Also, just forget Father Feeney. Stop trying to shoehorn him into some kind of plan that you're comfortable with, stop mulling over his statements and trying to make them click. Just trust God, trust the Church, and you can't go wrong.
Yes, Vatican II didn't happen overnight. But that doesn't mean the Church has allowed a heresy to be taught for five hundred years ( if you think implicit faith is a heresy ).
If you have a tendency to intellectual pride, as I do, you are ripe for incipient Feeneyism or some variant thereof. THe devil is ALL over it, trust me. Careful! The most important thing is to read good books, trustworthy sources. St. Alphonsus is accredited a great theologian by everyone; Father Feeney is not.
Implicit faith is a heresy. Was it condemned?
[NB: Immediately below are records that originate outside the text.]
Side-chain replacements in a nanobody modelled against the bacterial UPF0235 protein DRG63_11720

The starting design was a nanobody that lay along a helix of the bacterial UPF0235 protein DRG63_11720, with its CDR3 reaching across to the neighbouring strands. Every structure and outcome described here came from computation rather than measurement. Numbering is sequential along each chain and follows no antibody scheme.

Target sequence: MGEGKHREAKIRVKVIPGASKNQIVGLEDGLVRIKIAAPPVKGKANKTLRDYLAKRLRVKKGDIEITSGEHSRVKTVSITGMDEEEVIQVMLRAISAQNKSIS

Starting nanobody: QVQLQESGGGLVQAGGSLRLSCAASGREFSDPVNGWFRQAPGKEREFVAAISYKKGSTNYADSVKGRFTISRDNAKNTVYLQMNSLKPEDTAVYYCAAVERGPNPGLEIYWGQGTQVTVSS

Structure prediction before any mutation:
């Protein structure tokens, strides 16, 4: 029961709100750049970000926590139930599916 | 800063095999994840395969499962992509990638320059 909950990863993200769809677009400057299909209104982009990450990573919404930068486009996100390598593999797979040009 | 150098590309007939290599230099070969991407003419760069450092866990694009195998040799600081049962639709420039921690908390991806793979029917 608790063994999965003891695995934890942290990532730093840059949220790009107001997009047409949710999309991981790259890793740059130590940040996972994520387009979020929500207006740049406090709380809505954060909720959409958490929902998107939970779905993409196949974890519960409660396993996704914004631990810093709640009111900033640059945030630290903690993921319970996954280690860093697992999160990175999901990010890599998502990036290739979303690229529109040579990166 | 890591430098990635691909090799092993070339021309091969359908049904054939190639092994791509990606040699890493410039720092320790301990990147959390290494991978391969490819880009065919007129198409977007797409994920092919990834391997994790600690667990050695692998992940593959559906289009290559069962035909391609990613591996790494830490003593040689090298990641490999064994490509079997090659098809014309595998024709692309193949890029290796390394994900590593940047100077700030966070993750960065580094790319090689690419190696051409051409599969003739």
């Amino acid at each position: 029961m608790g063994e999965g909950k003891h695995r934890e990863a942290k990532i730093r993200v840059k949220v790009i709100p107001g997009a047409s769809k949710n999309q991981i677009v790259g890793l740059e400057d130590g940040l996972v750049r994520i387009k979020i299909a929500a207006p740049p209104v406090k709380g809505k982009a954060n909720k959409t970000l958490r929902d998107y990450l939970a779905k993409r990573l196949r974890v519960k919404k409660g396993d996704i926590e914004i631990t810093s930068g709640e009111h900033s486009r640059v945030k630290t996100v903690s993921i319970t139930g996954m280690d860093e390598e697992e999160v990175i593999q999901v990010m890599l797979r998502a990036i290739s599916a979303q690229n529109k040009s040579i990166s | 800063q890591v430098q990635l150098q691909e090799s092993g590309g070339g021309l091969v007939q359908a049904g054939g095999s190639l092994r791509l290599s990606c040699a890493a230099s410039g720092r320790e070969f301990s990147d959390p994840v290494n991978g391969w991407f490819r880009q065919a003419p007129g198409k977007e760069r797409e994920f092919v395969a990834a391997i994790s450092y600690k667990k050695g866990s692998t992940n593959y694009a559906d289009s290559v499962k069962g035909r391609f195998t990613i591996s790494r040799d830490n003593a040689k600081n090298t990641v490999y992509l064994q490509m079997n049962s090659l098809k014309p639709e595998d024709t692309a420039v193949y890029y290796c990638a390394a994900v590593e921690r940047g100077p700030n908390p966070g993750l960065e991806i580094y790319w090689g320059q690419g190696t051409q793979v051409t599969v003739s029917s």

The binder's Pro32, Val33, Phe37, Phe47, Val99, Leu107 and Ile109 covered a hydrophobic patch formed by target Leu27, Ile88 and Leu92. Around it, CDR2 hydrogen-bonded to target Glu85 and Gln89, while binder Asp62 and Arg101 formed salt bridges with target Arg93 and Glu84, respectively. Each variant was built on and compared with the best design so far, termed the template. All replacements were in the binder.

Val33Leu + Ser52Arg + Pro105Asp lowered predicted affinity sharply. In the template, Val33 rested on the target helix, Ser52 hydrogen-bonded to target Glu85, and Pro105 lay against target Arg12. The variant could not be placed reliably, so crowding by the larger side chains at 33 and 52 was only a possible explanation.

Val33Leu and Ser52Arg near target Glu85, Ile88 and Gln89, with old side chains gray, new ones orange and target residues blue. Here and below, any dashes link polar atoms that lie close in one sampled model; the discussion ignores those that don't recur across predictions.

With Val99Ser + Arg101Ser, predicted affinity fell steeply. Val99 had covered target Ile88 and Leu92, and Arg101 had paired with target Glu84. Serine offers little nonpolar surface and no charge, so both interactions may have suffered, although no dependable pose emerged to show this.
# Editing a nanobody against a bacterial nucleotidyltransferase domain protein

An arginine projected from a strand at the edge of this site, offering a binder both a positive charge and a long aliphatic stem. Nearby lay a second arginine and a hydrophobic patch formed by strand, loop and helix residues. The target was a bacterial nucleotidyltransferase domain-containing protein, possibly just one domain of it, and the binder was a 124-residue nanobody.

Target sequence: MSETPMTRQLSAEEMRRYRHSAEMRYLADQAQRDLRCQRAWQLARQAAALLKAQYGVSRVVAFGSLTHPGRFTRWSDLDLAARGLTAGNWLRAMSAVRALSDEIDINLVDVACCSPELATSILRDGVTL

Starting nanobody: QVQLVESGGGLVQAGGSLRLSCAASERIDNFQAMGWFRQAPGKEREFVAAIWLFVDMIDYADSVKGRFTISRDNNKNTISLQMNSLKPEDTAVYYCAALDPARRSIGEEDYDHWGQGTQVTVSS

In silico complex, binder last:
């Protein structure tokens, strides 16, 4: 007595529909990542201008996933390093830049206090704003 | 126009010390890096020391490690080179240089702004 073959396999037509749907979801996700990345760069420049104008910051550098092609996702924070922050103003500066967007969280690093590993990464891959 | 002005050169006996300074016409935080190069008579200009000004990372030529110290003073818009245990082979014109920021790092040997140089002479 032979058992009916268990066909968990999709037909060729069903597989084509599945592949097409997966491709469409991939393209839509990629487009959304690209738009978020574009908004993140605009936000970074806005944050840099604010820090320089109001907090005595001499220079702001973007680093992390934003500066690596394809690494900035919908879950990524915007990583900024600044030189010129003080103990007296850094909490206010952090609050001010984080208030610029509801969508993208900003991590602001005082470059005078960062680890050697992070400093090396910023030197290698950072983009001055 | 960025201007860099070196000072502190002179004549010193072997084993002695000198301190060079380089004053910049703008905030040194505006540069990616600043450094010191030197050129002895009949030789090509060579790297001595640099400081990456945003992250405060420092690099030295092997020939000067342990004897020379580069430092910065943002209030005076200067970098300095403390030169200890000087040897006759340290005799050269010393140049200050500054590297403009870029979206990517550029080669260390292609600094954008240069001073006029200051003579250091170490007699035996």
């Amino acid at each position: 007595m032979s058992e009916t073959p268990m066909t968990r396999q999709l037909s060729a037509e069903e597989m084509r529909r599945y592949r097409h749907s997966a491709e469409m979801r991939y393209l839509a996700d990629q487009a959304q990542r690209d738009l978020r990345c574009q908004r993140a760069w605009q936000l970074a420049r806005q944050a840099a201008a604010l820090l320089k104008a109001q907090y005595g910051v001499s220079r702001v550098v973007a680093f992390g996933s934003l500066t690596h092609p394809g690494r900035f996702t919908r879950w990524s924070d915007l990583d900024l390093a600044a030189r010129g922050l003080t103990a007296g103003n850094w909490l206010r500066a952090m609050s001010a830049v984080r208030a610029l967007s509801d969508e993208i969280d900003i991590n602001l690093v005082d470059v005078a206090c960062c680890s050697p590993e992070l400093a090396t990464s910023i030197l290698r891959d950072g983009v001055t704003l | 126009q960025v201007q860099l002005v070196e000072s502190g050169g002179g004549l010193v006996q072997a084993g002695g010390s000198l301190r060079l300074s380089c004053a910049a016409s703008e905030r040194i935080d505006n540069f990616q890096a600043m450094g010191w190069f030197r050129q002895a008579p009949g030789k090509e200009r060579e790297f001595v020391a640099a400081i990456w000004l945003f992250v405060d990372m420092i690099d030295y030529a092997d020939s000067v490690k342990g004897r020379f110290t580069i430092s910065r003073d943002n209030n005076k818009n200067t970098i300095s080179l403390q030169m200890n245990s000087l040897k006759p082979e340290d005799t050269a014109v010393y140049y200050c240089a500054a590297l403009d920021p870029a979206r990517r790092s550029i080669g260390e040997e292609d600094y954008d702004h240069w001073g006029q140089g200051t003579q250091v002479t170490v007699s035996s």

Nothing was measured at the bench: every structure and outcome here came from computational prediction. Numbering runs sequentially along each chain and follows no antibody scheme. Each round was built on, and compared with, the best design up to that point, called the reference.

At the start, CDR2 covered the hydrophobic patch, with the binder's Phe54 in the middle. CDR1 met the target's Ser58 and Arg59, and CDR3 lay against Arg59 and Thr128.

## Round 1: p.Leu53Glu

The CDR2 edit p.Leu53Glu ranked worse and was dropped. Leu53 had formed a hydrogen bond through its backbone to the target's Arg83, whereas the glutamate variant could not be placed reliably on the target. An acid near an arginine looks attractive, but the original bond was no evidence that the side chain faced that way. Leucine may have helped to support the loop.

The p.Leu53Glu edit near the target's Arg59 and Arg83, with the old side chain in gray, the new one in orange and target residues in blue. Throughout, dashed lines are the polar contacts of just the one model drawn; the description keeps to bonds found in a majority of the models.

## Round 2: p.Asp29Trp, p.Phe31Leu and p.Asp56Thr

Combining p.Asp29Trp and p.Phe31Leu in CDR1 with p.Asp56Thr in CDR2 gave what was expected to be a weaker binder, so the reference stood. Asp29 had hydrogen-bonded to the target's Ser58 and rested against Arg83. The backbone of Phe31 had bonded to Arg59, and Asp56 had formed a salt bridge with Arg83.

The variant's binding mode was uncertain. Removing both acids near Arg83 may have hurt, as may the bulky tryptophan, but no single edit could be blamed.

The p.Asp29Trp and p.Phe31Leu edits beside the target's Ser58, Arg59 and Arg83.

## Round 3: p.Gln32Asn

I think so:
Condemned Proposition: "A faith indicated from the testimony of creation, or from a similar motive, suffices for justification" (Pope Innocent XI, Denz. 2123).
Note the "from a similar motive..."
Faith in the Incarnation of Jesus Christ must be explicit:
1) Our Lord Jesus Christ's words say so in the Gospels: "Whoever believes and is baptized will be saved, but whoever does not believe will be condemned." (Mark 16:16)
2) The Athanasian Creed states so, explicitly, and that was infallibly included in the text of the Council of Florence.
3) Implicit faith makes no sense. How does one believe something "implicitly"? It's like saying that I could be explicitly married to my wife yet, at the same time, be implicitly married to someone else, someone whom I do not even know. If such an absurdity were true, how would I ever "divorce" such an individual? How does someone with "implicit faith" ever get rid of it? Can they apostatize, even if they want to??
As for implicit faith being taught for 500 years, it wasn't. It was De Vega who first taught it, didn't he? So, the idea is around 400 years old, and it was never widely embraced when it first showed-up.
As for Pope Pius IX, in my (humble) opinion, he blew it, big time. He laid the foundation for Vatican II, but notice, none of his successors, until Pope Pius XII, followed in his footsteps. If anything, they tried to correct his ideas. In any case, we can read Pius IX's two statements in light of Tradition, but like Vatican II, one is not required to. And, that's the problem, isn't it?
As for Father Feeney, I think that he was a great priest and theologian. In essence, I think that he got things right, even though he got some of the details wrong.
As for St. Alphonsus, I think that he got some things wrong, which is the claim that you appear to be making about St. Augustine!